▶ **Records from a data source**
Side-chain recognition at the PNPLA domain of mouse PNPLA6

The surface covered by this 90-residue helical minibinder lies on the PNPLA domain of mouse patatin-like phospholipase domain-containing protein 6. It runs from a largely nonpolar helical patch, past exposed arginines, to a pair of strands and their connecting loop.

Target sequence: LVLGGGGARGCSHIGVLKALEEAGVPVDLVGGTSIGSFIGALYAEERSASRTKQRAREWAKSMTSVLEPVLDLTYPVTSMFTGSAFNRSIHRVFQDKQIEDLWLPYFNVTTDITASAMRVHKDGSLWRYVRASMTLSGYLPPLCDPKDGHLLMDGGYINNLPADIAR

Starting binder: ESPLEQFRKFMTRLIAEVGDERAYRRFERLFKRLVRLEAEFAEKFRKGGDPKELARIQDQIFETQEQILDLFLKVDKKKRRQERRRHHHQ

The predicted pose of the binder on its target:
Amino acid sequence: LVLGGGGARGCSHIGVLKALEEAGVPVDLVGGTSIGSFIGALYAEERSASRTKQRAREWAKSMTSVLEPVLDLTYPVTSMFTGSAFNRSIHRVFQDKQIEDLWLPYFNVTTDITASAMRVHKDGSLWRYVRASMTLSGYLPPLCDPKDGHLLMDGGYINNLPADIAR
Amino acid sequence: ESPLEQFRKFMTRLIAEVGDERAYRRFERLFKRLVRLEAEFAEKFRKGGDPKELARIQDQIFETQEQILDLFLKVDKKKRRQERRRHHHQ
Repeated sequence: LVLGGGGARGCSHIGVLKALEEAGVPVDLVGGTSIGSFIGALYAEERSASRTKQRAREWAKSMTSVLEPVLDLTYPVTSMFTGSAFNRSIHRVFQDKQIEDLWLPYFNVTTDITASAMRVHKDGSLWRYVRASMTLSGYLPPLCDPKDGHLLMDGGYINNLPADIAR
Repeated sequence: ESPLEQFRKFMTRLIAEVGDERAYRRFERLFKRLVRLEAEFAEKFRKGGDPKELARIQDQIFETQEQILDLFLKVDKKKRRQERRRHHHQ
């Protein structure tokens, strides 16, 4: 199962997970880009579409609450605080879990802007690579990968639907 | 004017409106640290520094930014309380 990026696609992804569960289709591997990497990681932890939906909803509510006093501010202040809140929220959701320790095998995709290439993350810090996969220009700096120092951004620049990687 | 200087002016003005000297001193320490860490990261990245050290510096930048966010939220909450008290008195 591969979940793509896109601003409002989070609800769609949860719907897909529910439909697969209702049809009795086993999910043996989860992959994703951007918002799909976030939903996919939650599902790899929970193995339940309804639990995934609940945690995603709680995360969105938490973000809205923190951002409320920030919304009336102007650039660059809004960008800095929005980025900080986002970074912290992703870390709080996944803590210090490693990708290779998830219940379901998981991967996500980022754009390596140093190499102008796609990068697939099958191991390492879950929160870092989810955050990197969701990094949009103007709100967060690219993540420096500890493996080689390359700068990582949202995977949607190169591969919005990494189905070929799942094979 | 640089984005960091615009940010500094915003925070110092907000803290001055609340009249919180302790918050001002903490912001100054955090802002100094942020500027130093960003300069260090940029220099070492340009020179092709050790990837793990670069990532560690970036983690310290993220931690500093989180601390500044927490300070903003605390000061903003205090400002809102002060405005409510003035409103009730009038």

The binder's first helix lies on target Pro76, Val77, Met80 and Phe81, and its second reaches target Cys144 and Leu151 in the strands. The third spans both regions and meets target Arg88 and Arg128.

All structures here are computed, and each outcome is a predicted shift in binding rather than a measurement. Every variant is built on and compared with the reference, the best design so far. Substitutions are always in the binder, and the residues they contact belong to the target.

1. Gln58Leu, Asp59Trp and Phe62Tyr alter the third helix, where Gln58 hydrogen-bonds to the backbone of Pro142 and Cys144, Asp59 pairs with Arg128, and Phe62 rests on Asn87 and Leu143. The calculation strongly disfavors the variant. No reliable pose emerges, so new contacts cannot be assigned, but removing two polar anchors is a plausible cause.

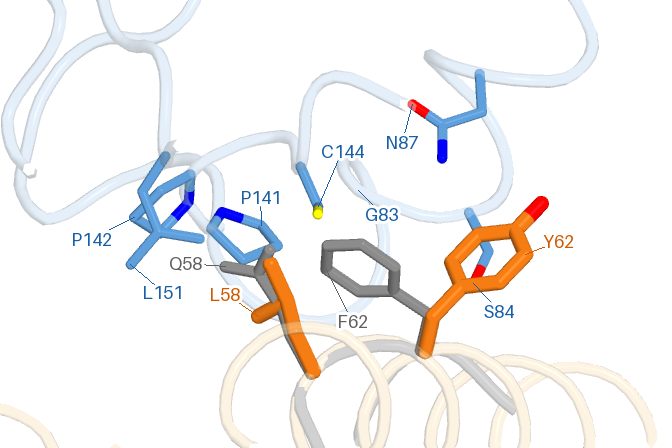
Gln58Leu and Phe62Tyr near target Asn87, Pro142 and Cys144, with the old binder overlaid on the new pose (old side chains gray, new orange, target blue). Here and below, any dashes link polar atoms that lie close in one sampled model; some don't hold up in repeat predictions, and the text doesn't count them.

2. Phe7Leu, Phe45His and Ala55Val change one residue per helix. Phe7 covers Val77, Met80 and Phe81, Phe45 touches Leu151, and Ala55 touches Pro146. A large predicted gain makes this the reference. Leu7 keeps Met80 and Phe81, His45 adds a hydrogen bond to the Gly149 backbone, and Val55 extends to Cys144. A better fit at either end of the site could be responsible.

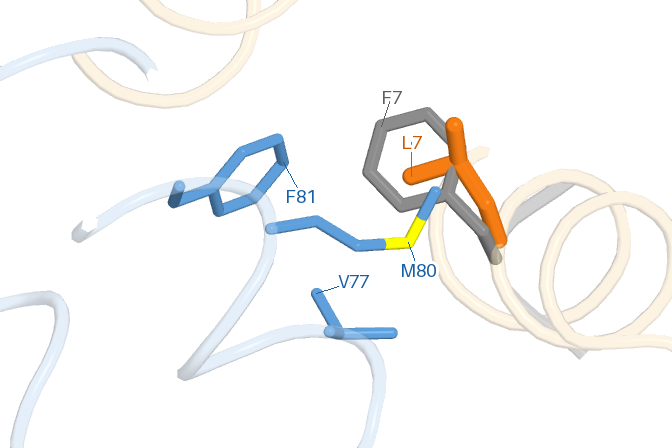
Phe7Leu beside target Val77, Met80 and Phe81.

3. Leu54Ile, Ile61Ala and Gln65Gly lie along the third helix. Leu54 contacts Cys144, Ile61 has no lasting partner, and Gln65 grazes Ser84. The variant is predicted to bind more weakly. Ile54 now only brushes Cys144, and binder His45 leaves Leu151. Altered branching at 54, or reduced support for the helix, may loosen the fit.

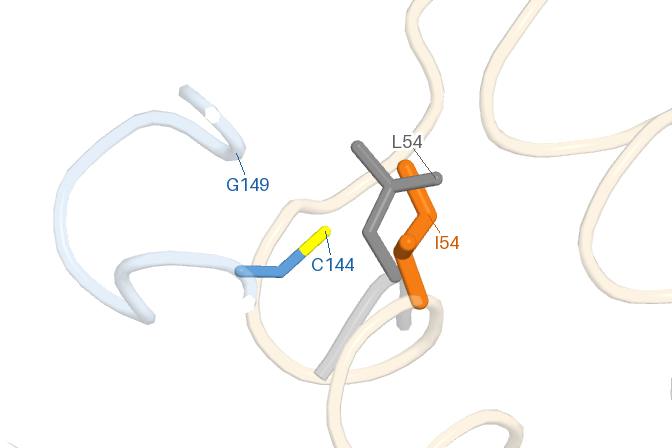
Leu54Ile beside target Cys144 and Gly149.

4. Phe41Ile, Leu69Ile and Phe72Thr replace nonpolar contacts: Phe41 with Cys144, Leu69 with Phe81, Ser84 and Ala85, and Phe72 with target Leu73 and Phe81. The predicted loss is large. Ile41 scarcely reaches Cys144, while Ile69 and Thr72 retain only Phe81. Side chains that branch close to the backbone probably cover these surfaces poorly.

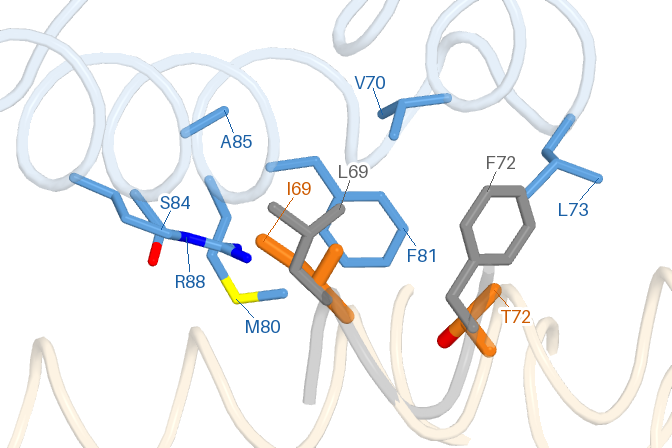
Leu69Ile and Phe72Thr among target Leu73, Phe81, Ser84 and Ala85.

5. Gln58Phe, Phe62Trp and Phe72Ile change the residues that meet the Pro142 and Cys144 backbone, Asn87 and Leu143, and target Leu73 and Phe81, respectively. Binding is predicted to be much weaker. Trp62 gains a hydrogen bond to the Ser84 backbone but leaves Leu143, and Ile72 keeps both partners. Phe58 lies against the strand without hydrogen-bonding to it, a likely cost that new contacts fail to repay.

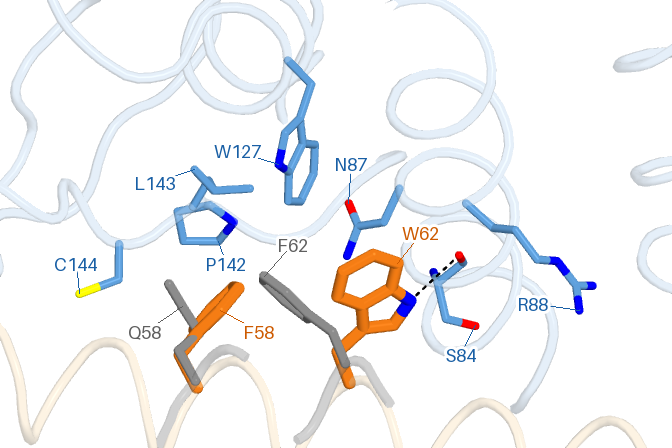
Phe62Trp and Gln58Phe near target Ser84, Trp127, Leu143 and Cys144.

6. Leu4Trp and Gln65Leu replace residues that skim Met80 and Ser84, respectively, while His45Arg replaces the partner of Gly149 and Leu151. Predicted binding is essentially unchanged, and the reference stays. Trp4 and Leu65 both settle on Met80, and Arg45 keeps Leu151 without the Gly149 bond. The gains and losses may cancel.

▶ **Work task**
For every line above that has "PNPLA" in it, copy the line.

▶ **Output for this exercise**
Side-chain recognition at the PNPLA domain of mouse PNPLA6
The surface covered by this 90-residue helical minibinder lies on the PNPLA domain of mouse patatin-like phospholipase domain-containing protein 6. It runs from a largely nonpolar helical patch, past exposed arginines, to a pair of strands and their connecting loop.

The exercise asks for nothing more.